14 News Exclusive: U.S. Army Special Forces react to Lindh release

14 News Exclusive: U.S. Army Special Forces react to Lindh release
Updated: May. 23, 2019 at 5:40 PM CDT
Email This Link
Share on Pinterest
Share on LinkedIn

EVANSVILLE, Ind. (WFIE) - “I think it’s insane for an early release because John Walker Lindh, he trained to be a Jihadist,” says Dave Betz with U.S. Army Special Forces.

A 14 News Exclusive, an Evansville man, who helped capture Lindh, is outraged as the man known as the “American Taliban,” walked free from federal prison Thursday. Lindh walked out of the federal prison in Terre Haute after more than 17 years behind bars, three years early for good behavior.

We sat down with a U.S. Army Special Forces veteran who was instrumental in Lindh’s capture.

Lindh was the first U.S. born detainee in the “War on Terrorism.” In 2002, he pleaded guilty to 10 charges including supplying services to the Taliban and carrying an explosive during the commission of a felony.

On Thursday, an Evansville man who served in that special forces unit that captured him tells us Lindh had fallen off his radar until learning the Jihadist would be set free.

“That says it all," Dave Bets explains. "I really don’t enjoy coming to places like this too much.”

A first look at the War Memorial on the Owensboro Riverfront brings back emotional memories for Betz of his years in the U.S. Army Special Forces. One mission in particular resonates.

In 2001, Betz’s Special Forces unit captured the California man on an Afghanistan battlefield.

Lindh tried to kill Betz and fellow Americans at the Battle of Qala-i-Jangi.

"He could have easily surrendered,” says Betz.
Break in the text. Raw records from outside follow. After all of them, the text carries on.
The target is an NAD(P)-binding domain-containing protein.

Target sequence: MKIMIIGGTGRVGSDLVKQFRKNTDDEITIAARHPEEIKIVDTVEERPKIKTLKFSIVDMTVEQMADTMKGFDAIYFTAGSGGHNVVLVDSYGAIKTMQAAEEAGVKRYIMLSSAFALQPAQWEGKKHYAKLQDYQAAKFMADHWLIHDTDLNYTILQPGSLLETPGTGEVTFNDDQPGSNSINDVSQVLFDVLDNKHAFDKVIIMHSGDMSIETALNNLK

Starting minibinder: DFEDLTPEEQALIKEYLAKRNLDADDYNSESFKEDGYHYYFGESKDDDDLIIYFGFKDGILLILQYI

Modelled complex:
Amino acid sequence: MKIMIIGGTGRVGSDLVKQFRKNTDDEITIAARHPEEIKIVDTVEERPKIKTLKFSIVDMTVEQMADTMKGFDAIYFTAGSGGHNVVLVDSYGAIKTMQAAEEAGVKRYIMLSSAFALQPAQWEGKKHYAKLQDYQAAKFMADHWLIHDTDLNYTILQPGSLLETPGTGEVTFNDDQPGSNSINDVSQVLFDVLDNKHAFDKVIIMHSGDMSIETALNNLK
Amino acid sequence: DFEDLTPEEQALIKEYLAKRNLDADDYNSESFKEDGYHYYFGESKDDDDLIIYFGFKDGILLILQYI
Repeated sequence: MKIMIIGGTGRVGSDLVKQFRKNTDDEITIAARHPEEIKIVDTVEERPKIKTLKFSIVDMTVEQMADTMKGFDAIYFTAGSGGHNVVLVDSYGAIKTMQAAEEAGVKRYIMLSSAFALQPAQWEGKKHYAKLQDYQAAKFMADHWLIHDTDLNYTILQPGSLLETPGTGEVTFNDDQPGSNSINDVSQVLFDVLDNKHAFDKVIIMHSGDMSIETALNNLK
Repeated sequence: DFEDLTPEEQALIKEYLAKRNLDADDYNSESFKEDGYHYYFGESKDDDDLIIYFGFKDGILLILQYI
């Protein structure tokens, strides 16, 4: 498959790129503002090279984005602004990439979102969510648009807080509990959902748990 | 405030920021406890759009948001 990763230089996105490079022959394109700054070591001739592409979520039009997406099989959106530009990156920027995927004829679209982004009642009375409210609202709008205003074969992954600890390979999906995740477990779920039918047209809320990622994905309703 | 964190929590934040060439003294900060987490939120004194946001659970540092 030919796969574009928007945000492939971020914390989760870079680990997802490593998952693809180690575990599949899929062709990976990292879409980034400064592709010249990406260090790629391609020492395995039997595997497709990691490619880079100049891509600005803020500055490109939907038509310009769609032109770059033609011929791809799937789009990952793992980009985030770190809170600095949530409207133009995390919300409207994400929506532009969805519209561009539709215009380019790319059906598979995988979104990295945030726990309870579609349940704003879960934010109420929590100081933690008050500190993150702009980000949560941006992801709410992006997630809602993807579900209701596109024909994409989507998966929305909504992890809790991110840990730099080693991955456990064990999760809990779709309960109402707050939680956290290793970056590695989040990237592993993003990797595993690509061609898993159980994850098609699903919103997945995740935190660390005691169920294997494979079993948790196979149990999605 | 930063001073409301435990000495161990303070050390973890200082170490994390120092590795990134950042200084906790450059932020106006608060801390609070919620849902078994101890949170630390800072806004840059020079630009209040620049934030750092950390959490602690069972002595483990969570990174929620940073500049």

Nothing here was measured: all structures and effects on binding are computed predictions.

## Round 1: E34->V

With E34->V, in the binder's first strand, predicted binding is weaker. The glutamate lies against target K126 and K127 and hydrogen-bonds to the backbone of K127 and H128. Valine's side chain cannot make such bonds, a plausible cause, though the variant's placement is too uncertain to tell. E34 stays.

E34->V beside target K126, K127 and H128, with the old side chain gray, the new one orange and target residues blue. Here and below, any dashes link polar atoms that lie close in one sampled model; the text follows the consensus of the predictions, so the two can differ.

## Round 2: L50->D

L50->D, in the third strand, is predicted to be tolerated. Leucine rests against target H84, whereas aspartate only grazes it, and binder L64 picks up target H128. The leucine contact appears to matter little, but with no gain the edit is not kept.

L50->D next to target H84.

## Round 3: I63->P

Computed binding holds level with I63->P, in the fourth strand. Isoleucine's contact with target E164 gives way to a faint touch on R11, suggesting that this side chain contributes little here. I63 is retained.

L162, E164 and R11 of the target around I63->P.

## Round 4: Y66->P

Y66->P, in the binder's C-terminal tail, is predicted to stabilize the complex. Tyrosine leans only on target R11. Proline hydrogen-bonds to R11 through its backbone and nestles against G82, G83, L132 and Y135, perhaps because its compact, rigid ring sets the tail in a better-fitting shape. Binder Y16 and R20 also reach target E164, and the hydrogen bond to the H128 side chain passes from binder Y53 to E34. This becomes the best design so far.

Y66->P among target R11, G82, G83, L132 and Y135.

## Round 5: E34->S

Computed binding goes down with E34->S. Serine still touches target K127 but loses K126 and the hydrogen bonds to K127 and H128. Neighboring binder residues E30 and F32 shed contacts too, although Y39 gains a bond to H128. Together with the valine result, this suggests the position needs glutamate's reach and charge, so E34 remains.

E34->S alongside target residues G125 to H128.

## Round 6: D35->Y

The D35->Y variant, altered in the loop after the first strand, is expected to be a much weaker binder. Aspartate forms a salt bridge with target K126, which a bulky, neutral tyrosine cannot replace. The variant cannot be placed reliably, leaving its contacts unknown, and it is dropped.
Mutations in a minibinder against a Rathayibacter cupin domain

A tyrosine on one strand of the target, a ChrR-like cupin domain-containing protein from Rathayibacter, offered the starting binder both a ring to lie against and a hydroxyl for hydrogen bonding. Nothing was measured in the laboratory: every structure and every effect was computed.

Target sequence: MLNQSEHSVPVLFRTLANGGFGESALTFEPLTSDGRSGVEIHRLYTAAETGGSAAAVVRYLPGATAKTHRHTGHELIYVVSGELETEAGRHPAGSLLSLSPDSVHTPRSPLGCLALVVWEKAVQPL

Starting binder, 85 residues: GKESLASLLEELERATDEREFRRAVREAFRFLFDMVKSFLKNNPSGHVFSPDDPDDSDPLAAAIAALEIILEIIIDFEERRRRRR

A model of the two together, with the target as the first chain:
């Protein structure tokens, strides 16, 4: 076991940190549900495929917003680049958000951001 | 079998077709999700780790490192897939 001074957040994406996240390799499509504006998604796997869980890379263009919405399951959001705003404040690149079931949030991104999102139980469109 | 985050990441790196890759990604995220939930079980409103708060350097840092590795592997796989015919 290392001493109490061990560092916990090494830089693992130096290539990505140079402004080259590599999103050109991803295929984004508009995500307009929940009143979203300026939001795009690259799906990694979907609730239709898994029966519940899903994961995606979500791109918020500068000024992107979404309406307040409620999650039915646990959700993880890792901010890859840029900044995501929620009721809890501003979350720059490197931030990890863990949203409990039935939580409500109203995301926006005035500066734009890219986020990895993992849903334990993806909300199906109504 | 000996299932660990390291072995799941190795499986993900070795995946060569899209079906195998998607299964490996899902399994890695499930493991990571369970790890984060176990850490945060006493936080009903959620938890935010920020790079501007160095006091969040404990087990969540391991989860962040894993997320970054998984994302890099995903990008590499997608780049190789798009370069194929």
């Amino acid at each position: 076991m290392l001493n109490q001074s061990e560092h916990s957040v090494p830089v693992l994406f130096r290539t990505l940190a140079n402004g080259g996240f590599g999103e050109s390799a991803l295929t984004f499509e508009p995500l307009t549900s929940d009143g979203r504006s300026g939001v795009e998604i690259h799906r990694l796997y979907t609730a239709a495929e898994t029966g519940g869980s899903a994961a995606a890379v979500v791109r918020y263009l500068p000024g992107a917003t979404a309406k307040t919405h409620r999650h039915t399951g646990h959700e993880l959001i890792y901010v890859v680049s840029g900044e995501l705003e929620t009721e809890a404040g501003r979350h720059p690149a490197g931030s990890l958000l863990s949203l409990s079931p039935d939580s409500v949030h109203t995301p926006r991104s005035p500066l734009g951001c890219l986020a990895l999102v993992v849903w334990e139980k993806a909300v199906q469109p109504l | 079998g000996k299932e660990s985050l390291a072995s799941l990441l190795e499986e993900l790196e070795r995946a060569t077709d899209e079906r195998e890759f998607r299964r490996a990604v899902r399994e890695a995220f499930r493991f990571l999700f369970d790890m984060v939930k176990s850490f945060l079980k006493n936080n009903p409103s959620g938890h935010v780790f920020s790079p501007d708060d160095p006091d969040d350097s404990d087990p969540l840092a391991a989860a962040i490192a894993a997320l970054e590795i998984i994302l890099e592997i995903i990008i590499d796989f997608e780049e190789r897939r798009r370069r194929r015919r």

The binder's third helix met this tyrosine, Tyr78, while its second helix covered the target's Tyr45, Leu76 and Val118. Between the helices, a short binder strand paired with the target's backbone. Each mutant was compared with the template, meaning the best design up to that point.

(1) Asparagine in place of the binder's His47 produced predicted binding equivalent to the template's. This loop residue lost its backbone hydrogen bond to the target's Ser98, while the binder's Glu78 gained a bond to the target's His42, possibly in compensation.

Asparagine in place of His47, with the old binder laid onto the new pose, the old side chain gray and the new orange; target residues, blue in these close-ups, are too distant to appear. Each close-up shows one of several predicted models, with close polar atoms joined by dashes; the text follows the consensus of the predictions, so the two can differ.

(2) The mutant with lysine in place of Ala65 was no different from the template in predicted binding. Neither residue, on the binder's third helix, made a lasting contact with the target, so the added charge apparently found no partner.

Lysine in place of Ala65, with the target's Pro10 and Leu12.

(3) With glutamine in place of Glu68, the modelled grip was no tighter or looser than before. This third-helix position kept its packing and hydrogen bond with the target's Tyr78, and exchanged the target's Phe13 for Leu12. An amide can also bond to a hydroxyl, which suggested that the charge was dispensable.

But he did not, and CIA officer Mike Spann became the first American killed in the War on Terror. Betz tells us he was the last to see Spann alive and made it his mission to bring his body home.

“That was my mission, and I failed my mission and ended up being severely wounded over it,” says Betz.

It is Spann’s family Betz feels the most compassion for as those he left behind are forced to relive his death. U.S. officials say Lindh, now 38 years old, could still be a potentially violent extremist.

“I just think they should just kind of slow down and do a little bit more investigating,” says Betz.

As for what is next for Lindh, he will be under strict probation terms for three years.

On Tuesday, Spann’s daughter Alison sent a letter to President Trump asking for Lindh’s early release to be stopped, writing that it feels like a slap in the face. She says Lindh is not a reformed prisoner following reports that he has continued to “advocate for global jihad.”